## What to produce
Copy each record exactly as it reads, leaving out any pictures it holds.

## Information shown
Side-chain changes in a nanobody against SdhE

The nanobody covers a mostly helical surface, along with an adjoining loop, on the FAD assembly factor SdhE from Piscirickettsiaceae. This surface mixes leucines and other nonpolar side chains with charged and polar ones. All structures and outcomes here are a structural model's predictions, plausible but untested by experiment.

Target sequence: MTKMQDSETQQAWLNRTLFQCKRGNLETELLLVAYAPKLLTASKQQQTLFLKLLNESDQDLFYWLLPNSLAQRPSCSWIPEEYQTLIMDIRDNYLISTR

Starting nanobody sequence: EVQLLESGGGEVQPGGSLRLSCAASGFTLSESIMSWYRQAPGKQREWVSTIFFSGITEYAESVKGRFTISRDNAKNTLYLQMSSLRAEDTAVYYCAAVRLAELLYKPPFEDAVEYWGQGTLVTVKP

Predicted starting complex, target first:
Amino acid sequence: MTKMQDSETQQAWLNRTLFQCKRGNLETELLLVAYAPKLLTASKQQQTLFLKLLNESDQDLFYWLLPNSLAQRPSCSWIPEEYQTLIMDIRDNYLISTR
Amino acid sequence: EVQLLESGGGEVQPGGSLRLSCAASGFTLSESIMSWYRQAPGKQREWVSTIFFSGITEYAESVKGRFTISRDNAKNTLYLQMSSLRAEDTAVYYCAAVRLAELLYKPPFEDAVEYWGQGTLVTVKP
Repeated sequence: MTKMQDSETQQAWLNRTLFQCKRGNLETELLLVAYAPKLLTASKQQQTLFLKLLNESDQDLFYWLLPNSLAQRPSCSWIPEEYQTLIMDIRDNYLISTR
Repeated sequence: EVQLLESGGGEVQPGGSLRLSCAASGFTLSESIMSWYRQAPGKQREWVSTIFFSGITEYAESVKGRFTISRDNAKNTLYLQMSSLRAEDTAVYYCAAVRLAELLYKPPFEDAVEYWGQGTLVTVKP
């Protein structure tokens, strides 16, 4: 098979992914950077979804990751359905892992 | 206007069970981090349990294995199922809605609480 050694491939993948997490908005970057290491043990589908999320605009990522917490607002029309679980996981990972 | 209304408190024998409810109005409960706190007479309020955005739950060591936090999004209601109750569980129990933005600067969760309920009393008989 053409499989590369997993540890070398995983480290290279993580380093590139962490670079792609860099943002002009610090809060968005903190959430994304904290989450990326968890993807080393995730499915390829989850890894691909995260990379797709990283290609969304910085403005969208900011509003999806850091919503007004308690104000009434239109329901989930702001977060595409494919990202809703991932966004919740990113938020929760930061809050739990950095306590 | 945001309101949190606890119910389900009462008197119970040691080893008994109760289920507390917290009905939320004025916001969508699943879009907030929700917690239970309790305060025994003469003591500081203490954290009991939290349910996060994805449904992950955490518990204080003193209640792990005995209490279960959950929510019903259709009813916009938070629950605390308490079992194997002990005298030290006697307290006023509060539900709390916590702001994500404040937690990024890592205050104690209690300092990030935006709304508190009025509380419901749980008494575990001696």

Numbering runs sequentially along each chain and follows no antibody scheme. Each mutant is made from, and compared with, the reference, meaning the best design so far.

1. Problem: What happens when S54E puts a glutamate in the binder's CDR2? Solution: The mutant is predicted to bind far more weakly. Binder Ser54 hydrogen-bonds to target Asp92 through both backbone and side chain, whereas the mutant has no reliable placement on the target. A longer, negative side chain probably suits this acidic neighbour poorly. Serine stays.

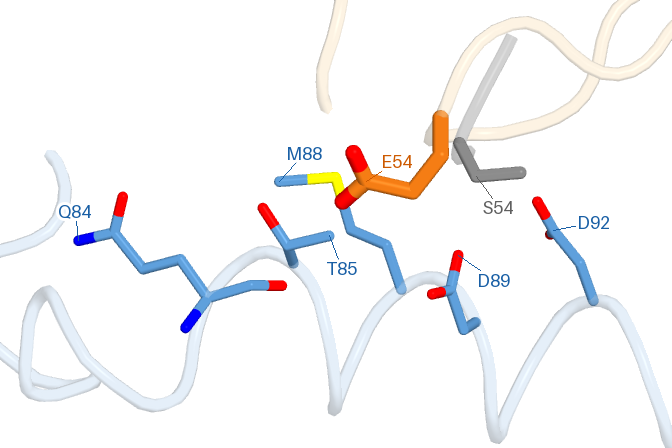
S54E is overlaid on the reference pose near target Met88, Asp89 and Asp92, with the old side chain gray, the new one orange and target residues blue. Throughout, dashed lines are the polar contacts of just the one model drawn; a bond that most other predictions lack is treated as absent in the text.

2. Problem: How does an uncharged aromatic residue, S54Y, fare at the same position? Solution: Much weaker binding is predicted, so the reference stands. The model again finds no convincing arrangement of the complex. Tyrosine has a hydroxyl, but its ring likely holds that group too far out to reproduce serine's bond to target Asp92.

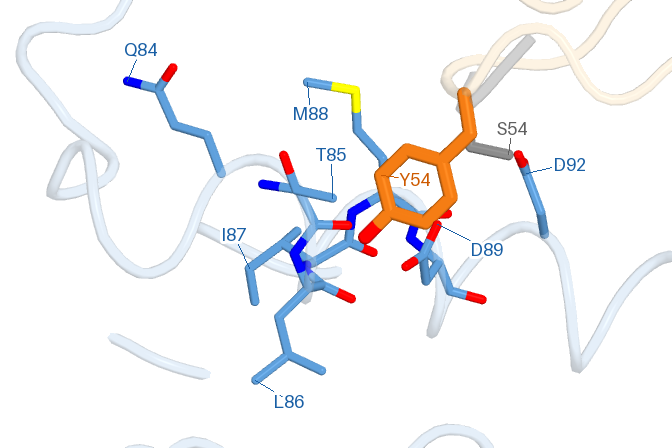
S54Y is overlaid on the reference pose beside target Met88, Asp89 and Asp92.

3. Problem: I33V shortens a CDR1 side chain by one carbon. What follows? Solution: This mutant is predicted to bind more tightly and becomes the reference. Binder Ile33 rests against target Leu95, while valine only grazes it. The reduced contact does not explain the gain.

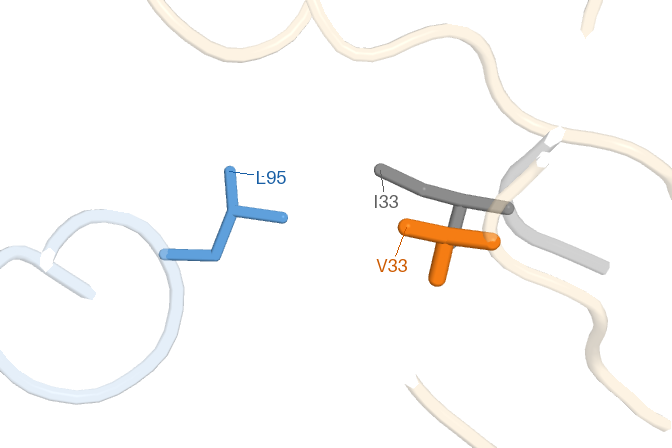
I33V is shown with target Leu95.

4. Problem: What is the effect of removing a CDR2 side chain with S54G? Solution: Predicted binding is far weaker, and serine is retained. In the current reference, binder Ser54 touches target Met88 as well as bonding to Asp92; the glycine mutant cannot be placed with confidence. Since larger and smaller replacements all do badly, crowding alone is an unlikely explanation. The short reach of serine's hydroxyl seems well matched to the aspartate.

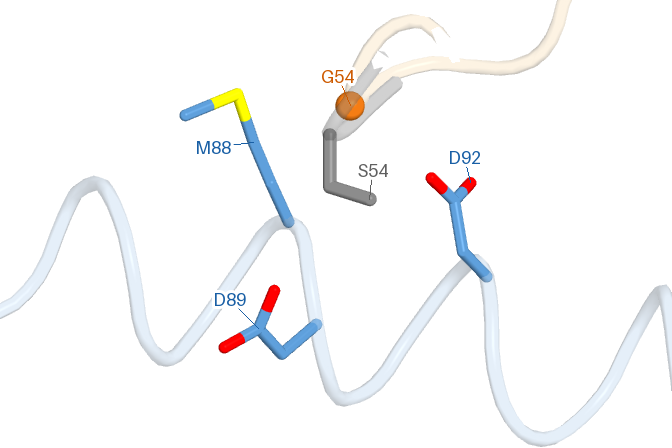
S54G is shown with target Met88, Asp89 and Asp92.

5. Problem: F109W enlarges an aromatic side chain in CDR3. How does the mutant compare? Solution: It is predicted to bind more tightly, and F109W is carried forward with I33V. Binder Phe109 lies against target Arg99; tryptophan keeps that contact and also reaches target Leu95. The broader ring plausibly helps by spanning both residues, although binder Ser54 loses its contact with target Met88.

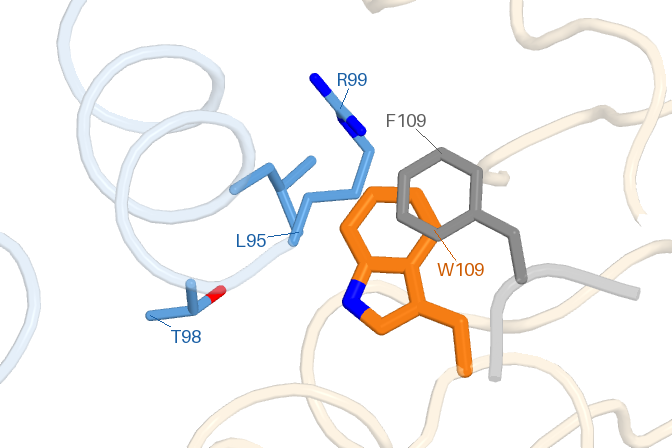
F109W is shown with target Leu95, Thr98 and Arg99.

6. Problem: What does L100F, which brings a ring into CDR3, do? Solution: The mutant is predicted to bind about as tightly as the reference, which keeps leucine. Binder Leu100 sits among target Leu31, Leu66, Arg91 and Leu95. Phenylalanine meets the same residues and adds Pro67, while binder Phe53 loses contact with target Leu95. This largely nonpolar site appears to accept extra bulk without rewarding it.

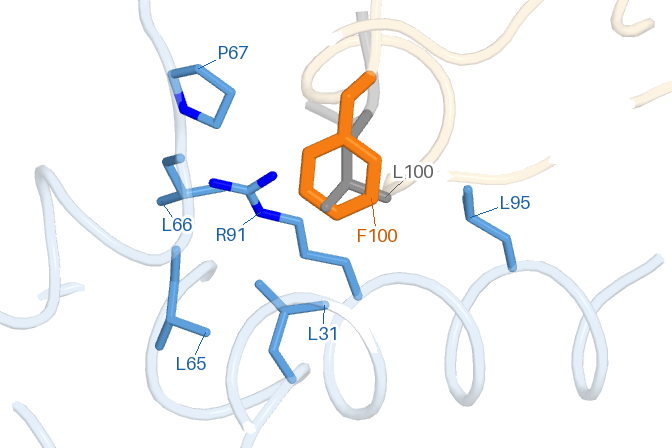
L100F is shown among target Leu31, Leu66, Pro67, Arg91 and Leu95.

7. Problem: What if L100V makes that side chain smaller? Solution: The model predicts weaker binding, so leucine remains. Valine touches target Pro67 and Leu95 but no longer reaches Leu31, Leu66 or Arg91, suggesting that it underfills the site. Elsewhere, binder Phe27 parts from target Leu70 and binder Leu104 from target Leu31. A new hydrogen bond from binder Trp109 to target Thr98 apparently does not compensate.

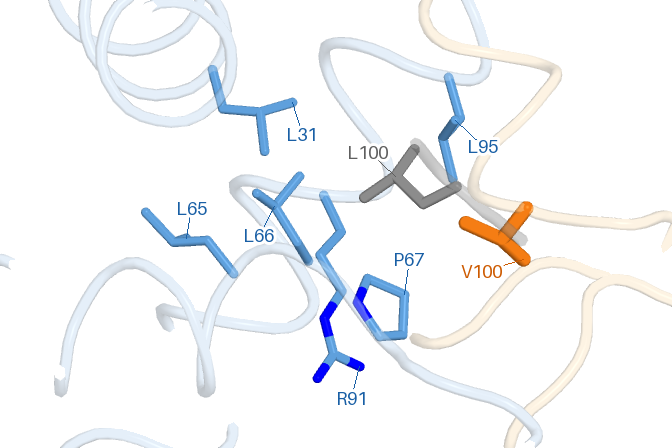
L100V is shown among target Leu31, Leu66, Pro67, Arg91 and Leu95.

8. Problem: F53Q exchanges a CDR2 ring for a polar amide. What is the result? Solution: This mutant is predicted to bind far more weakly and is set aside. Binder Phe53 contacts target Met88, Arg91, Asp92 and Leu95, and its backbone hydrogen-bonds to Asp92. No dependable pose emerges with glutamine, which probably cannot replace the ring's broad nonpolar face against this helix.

## The completed task
Side-chain changes in a nanobody against SdhE

The nanobody covers a mostly helical surface, along with an adjoining loop, on the FAD assembly factor SdhE from Piscirickettsiaceae. This surface mixes leucines and other nonpolar side chains with charged and polar ones. All structures and outcomes here are a structural model's predictions, plausible but untested by experiment.

Target sequence: MTKMQDSETQQAWLNRTLFQCKRGNLETELLLVAYAPKLLTASKQQQTLFLKLLNESDQDLFYWLLPNSLAQRPSCSWIPEEYQTLIMDIRDNYLISTR

Starting nanobody sequence: EVQLLESGGGEVQPGGSLRLSCAASGFTLSESIMSWYRQAPGKQREWVSTIFFSGITEYAESVKGRFTISRDNAKNTLYLQMSSLRAEDTAVYYCAAVRLAELLYKPPFEDAVEYWGQGTLVTVKP

Predicted starting complex, target first:
Amino acid sequence: MTKMQDSETQQAWLNRTLFQCKRGNLETELLLVAYAPKLLTASKQQQTLFLKLLNESDQDLFYWLLPNSLAQRPSCSWIPEEYQTLIMDIRDNYLISTR
Amino acid sequence: EVQLLESGGGEVQPGGSLRLSCAASGFTLSESIMSWYRQAPGKQREWVSTIFFSGITEYAESVKGRFTISRDNAKNTLYLQMSSLRAEDTAVYYCAAVRLAELLYKPPFEDAVEYWGQGTLVTVKP
Repeated sequence: MTKMQDSETQQAWLNRTLFQCKRGNLETELLLVAYAPKLLTASKQQQTLFLKLLNESDQDLFYWLLPNSLAQRPSCSWIPEEYQTLIMDIRDNYLISTR
Repeated sequence: EVQLLESGGGEVQPGGSLRLSCAASGFTLSESIMSWYRQAPGKQREWVSTIFFSGITEYAESVKGRFTISRDNAKNTLYLQMSSLRAEDTAVYYCAAVRLAELLYKPPFEDAVEYWGQGTLVTVKP
């Protein structure tokens, strides 16, 4: 098979992914950077979804990751359905892992 | 206007069970981090349990294995199922809605609480 050694491939993948997490908005970057290491043990589908999320605009990522917490607002029309679980996981990972 | 209304408190024998409810109005409960706190007479309020955005739950060591936090999004209601109750569980129990933005600067969760309920009393008989 053409499989590369997993540890070398995983480290290279993580380093590139962490670079792609860099943002002009610090809060968005903190959430994304904290989450990326968890993807080393995730499915390829989850890894691909995260990379797709990283290609969304910085403005969208900011509003999806850091919503007004308690104000009434239109329901989930702001977060595409494919990202809703991932966004919740990113938020929760930061809050739990950095306590 | 945001309101949190606890119910389900009462008197119970040691080893008994109760289920507390917290009905939320004025916001969508699943879009907030929700917690239970309790305060025994003469003591500081203490954290009991939290349910996060994805449904992950955490518990204080003193209640792990005995209490279960959950929510019903259709009813916009938070629950605390308490079992194997002990005298030290006697307290006023509060539900709390916590702001994500404040937690990024890592205050104690209690300092990030935006709304508190009025509380419901749980008494575990001696």

Numbering runs sequentially along each chain and follows no antibody scheme. Each mutant is made from, and compared with, the reference, meaning the best design so far.

1. Problem: What happens when S54E puts a glutamate in the binder's CDR2? Solution: The mutant is predicted to bind far more weakly. Binder Ser54 hydrogen-bonds to target Asp92 through both backbone and side chain, whereas the mutant has no reliable placement on the target. A longer, negative side chain probably suits this acidic neighbour poorly. Serine stays.

S54E is overlaid on the reference pose near target Met88, Asp89 and Asp92, with the old side chain gray, the new one orange and target residues blue. Throughout, dashed lines are the polar contacts of just the one model drawn; a bond that most other predictions lack is treated as absent in the text.

2. Problem: How does an uncharged aromatic residue, S54Y, fare at the same position? Solution: Much weaker binding is predicted, so the reference stands. The model again finds no convincing arrangement of the complex. Tyrosine has a hydroxyl, but its ring likely holds that group too far out to reproduce serine's bond to target Asp92.

S54Y is overlaid on the reference pose beside target Met88, Asp89 and Asp92.

3. Problem: I33V shortens a CDR1 side chain by one carbon. What follows? Solution: This mutant is predicted to bind more tightly and becomes the reference. Binder Ile33 rests against target Leu95, while valine only grazes it. The reduced contact does not explain the gain.

I33V is shown with target Leu95.

4. Problem: What is the effect of removing a CDR2 side chain with S54G? Solution: Predicted binding is far weaker, and serine is retained. In the current reference, binder Ser54 touches target Met88 as well as bonding to Asp92; the glycine mutant cannot be placed with confidence. Since larger and smaller replacements all do badly, crowding alone is an unlikely explanation. The short reach of serine's hydroxyl seems well matched to the aspartate.

S54G is shown with target Met88, Asp89 and Asp92.

5. Problem: F109W enlarges an aromatic side chain in CDR3. How does the mutant compare? Solution: It is predicted to bind more tightly, and F109W is carried forward with I33V. Binder Phe109 lies against target Arg99; tryptophan keeps that contact and also reaches target Leu95. The broader ring plausibly helps by spanning both residues, although binder Ser54 loses its contact with target Met88.

F109W is shown with target Leu95, Thr98 and Arg99.

6. Problem: What does L100F, which brings a ring into CDR3, do? Solution: The mutant is predicted to bind about as tightly as the reference, which keeps leucine. Binder Leu100 sits among target Leu31, Leu66, Arg91 and Leu95. Phenylalanine meets the same residues and adds Pro67, while binder Phe53 loses contact with target Leu95. This largely nonpolar site appears to accept extra bulk without rewarding it.

L100F is shown among target Leu31, Leu66, Pro67, Arg91 and Leu95.

7. Problem: What if L100V makes that side chain smaller? Solution: The model predicts weaker binding, so leucine remains. Valine touches target Pro67 and Leu95 but no longer reaches Leu31, Leu66 or Arg91, suggesting that it underfills the site. Elsewhere, binder Phe27 parts from target Leu70 and binder Leu104 from target Leu31. A new hydrogen bond from binder Trp109 to target Thr98 apparently does not compensate.

L100V is shown among target Leu31, Leu66, Pro67, Arg91 and Leu95.

8. Problem: F53Q exchanges a CDR2 ring for a polar amide. What is the result? Solution: This mutant is predicted to bind far more weakly and is set aside. Binder Phe53 contacts target Met88, Arg91, Asp92 and Leu95, and its backbone hydrogen-bonds to Asp92. No dependable pose emerges with glutamine, which probably cannot replace the ring's broad nonpolar face against this helix.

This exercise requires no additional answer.